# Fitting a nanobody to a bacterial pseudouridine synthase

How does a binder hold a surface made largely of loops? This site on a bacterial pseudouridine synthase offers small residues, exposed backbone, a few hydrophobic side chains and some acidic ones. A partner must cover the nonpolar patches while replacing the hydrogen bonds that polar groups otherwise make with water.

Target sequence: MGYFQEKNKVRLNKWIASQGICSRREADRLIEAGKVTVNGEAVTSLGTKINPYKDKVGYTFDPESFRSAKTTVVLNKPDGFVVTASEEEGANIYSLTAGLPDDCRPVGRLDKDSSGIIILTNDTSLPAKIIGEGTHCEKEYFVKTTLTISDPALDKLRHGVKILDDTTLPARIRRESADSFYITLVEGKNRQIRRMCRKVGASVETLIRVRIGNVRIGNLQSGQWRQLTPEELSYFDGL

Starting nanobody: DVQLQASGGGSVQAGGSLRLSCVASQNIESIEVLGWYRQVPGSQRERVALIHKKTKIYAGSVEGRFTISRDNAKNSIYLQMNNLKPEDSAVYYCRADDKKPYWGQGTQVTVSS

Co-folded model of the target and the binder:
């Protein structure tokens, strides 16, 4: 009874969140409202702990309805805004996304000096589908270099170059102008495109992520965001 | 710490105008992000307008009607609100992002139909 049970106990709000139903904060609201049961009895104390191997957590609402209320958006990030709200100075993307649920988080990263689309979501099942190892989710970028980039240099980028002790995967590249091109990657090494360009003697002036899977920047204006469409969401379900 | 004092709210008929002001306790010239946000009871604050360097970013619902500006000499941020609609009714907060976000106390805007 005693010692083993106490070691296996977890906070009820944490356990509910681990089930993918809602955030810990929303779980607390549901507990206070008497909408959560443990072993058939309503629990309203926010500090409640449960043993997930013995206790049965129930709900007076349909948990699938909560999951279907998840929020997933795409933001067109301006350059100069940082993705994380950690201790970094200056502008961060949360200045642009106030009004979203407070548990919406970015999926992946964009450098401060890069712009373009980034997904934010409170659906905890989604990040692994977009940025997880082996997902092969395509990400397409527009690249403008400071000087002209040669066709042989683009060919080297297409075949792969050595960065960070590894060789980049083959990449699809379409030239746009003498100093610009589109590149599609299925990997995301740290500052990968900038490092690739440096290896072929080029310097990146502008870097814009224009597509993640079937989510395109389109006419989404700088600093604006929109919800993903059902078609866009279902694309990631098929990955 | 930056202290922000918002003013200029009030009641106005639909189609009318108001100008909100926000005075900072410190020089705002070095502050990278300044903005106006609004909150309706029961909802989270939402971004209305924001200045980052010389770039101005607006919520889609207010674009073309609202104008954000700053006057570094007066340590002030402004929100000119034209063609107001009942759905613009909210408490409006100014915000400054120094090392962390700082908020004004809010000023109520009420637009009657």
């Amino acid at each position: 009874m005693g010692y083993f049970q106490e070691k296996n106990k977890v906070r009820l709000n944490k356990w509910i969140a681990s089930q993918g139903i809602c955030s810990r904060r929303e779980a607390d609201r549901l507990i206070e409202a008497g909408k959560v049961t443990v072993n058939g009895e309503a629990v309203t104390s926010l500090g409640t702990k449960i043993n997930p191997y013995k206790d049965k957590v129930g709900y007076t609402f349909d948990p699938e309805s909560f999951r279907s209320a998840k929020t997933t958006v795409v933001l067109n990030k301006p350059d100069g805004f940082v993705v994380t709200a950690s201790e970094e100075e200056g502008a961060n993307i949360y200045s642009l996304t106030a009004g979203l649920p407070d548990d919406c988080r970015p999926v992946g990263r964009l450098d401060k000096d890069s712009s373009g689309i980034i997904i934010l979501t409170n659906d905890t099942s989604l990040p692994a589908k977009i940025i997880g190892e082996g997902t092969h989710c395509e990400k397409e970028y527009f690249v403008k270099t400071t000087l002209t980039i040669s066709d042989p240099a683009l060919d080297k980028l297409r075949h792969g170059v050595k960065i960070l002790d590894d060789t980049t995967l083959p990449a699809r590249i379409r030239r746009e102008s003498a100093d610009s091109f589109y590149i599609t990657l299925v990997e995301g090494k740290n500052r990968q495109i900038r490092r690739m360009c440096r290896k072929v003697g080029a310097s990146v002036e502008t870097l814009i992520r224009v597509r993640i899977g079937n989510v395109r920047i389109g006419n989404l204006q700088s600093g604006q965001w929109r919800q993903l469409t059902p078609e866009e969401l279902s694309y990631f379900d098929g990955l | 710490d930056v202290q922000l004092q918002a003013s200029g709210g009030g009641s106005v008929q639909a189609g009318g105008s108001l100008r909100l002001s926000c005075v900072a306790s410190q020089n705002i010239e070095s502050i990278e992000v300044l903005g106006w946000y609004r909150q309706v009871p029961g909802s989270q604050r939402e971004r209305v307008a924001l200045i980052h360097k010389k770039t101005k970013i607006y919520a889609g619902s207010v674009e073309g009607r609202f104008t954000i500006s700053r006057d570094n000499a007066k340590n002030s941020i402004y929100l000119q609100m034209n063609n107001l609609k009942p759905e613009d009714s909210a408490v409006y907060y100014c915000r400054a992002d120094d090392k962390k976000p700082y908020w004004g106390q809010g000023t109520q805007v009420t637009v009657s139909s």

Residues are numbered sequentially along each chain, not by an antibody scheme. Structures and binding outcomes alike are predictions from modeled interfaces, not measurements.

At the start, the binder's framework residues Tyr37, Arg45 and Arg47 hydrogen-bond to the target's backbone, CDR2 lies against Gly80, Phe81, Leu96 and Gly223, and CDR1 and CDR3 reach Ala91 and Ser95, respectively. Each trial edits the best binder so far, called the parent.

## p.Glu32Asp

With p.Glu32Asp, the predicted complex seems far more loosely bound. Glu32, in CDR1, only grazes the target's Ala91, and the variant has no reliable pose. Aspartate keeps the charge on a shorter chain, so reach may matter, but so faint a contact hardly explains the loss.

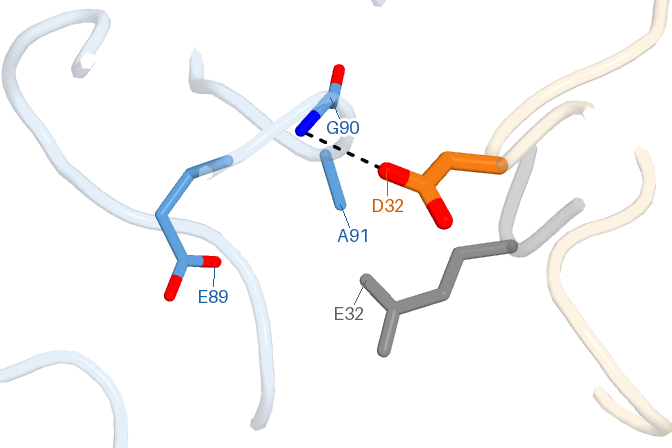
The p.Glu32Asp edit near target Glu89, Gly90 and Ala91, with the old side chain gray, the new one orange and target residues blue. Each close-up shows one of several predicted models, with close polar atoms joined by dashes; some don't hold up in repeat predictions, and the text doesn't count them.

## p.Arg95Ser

• • • • • • •

THE PROBLEM:
Answer with a single number: how many lines in the data above have the string "predicted" in them?

SOLVED PROBLEM:
2